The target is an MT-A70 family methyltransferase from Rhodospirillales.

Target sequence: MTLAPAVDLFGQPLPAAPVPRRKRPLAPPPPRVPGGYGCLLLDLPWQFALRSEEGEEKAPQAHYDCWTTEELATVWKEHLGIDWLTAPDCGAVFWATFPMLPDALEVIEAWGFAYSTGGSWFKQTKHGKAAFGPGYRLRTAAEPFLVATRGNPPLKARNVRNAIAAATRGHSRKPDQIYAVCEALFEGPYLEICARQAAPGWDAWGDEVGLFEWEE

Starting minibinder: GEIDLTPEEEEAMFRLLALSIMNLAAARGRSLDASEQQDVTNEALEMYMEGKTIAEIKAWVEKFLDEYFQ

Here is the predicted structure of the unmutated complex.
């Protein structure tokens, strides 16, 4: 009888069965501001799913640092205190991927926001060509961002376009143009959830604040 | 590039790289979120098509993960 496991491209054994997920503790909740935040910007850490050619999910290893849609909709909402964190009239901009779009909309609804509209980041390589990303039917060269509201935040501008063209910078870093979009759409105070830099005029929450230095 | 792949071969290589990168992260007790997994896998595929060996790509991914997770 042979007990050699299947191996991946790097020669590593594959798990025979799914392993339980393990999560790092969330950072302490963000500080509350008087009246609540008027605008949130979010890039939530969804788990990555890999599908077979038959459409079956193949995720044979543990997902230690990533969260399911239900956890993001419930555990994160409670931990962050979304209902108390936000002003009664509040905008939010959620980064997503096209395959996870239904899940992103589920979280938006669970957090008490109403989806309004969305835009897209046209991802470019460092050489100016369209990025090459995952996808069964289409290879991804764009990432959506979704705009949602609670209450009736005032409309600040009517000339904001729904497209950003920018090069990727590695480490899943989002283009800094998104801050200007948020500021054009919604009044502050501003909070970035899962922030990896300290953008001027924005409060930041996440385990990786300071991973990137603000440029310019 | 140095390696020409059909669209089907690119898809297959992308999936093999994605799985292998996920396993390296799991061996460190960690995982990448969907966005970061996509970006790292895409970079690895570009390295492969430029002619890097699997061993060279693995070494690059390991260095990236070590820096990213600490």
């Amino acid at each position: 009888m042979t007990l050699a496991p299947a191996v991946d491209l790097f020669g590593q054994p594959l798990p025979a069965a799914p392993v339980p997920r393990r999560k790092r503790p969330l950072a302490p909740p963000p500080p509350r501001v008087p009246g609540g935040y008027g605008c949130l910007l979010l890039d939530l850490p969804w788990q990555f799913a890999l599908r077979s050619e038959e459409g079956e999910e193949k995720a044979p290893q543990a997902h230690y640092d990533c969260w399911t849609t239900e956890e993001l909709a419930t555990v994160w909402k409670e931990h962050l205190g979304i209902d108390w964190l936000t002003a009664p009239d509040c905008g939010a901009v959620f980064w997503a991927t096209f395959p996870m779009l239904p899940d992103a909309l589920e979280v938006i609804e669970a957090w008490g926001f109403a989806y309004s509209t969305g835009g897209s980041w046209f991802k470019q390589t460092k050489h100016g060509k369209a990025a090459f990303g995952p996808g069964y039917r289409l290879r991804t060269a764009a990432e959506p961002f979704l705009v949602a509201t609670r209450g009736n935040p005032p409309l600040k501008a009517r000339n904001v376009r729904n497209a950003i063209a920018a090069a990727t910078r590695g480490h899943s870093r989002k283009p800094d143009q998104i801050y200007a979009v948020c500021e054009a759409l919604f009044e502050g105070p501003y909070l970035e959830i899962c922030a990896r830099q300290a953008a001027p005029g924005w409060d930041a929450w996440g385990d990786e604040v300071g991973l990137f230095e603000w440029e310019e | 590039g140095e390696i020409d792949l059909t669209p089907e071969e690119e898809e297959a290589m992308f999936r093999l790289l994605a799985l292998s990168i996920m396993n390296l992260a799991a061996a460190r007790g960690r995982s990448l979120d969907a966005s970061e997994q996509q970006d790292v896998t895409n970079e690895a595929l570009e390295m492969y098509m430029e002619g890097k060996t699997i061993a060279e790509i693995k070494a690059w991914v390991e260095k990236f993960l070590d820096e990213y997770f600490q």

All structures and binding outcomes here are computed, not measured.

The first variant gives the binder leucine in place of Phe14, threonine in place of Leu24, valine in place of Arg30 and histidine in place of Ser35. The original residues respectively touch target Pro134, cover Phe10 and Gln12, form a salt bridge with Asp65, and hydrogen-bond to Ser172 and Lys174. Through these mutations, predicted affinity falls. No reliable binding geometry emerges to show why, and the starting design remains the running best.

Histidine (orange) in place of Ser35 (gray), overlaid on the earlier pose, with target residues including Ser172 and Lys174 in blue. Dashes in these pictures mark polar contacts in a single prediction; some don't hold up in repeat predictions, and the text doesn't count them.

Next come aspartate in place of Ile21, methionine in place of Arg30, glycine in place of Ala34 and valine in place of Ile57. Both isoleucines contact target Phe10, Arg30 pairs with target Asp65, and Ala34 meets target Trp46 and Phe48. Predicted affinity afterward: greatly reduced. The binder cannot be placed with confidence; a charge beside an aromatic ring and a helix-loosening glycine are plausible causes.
======
● **BRIEF**
Every entry needs to be copied again exactly.

● **YOUR RESPONSE**
The target is an MT-A70 family methyltransferase from Rhodospirillales.

Target sequence: MTLAPAVDLFGQPLPAAPVPRRKRPLAPPPPRVPGGYGCLLLDLPWQFALRSEEGEEKAPQAHYDCWTTEELATVWKEHLGIDWLTAPDCGAVFWATFPMLPDALEVIEAWGFAYSTGGSWFKQTKHGKAAFGPGYRLRTAAEPFLVATRGNPPLKARNVRNAIAAATRGHSRKPDQIYAVCEALFEGPYLEICARQAAPGWDAWGDEVGLFEWEE

Starting minibinder: GEIDLTPEEEEAMFRLLALSIMNLAAARGRSLDASEQQDVTNEALEMYMEGKTIAEIKAWVEKFLDEYFQ

Here is the predicted structure of the unmutated complex.
């Protein structure tokens, strides 16, 4: 009888069965501001799913640092205190991927926001060509961002376009143009959830604040 | 590039790289979120098509993960 496991491209054994997920503790909740935040910007850490050619999910290893849609909709909402964190009239901009779009909309609804509209980041390589990303039917060269509201935040501008063209910078870093979009759409105070830099005029929450230095 | 792949071969290589990168992260007790997994896998595929060996790509991914997770 042979007990050699299947191996991946790097020669590593594959798990025979799914392993339980393990999560790092969330950072302490963000500080509350008087009246609540008027605008949130979010890039939530969804788990990555890999599908077979038959459409079956193949995720044979543990997902230690990533969260399911239900956890993001419930555990994160409670931990962050979304209902108390936000002003009664509040905008939010959620980064997503096209395959996870239904899940992103589920979280938006669970957090008490109403989806309004969305835009897209046209991802470019460092050489100016369209990025090459995952996808069964289409290879991804764009990432959506979704705009949602609670209450009736005032409309600040009517000339904001729904497209950003920018090069990727590695480490899943989002283009800094998104801050200007948020500021054009919604009044502050501003909070970035899962922030990896300290953008001027924005409060930041996440385990990786300071991973990137603000440029310019 | 140095390696020409059909669209089907690119898809297959992308999936093999994605799985292998996920396993390296799991061996460190960690995982990448969907966005970061996509970006790292895409970079690895570009390295492969430029002619890097699997061993060279693995070494690059390991260095990236070590820096990213600490």
């Amino acid at each position: 009888m042979t007990l050699a496991p299947a191996v991946d491209l790097f020669g590593q054994p594959l798990p025979a069965a799914p392993v339980p997920r393990r999560k790092r503790p969330l950072a302490p909740p963000p500080p509350r501001v008087p009246g609540g935040y008027g605008c949130l910007l979010l890039d939530l850490p969804w788990q990555f799913a890999l599908r077979s050619e038959e459409g079956e999910e193949k995720a044979p290893q543990a997902h230690y640092d990533c969260w399911t849609t239900e956890e993001l909709a419930t555990v994160w909402k409670e931990h962050l205190g979304i209902d108390w964190l936000t002003a009664p009239d509040c905008g939010a901009v959620f980064w997503a991927t096209f395959p996870m779009l239904p899940d992103a909309l589920e979280v938006i609804e669970a957090w008490g926001f109403a989806y309004s509209t969305g835009g897209s980041w046209f991802k470019q390589t460092k050489h100016g060509k369209a990025a090459f990303g995952p996808g069964y039917r289409l290879r991804t060269a764009a990432e959506p961002f979704l705009v949602a509201t609670r209450g009736n935040p005032p409309l600040k501008a009517r000339n904001v376009r729904n497209a950003i063209a920018a090069a990727t910078r590695g480490h899943s870093r989002k283009p800094d143009q998104i801050y200007a979009v948020c500021e054009a759409l919604f009044e502050g105070p501003y909070l970035e959830i899962c922030a990896r830099q300290a953008a001027p005029g924005w409060d930041a929450w996440g385990d990786e604040v300071g991973l990137f230095e603000w440029e310019e | 590039g140095e390696i020409d792949l059909t669209p089907e071969e690119e898809e297959a290589m992308f999936r093999l790289l994605a799985l292998s990168i996920m396993n390296l992260a799991a061996a460190r007790g960690r995982s990448l979120d969907a966005s970061e997994q996509q970006d790292v896998t895409n970079e690895a595929l570009e390295m492969y098509m430029e002619g890097k060996t699997i061993a060279e790509i693995k070494a690059w991914v390991e260095k990236f993960l070590d820096e990213y997770f600490q």

All structures and binding outcomes here are computed, not measured.

The first variant gives the binder leucine in place of Phe14, threonine in place of Leu24, valine in place of Arg30 and histidine in place of Ser35. The original residues respectively touch target Pro134, cover Phe10 and Gln12, form a salt bridge with Asp65, and hydrogen-bond to Ser172 and Lys174. Through these mutations, predicted affinity falls. No reliable binding geometry emerges to show why, and the starting design remains the running best.

Histidine (orange) in place of Ser35 (gray), overlaid on the earlier pose, with target residues including Ser172 and Lys174 in blue. Dashes in these pictures mark polar contacts in a single prediction; some don't hold up in repeat predictions, and the text doesn't count them.

Next come aspartate in place of Ile21, methionine in place of Arg30, glycine in place of Ala34 and valine in place of Ile57. Both isoleucines contact target Phe10, Arg30 pairs with target Asp65, and Ala34 meets target Trp46 and Phe48. Predicted affinity afterward: greatly reduced. The binder cannot be placed with confidence; a charge beside an aromatic ring and a helix-loosening glycine are plausible causes.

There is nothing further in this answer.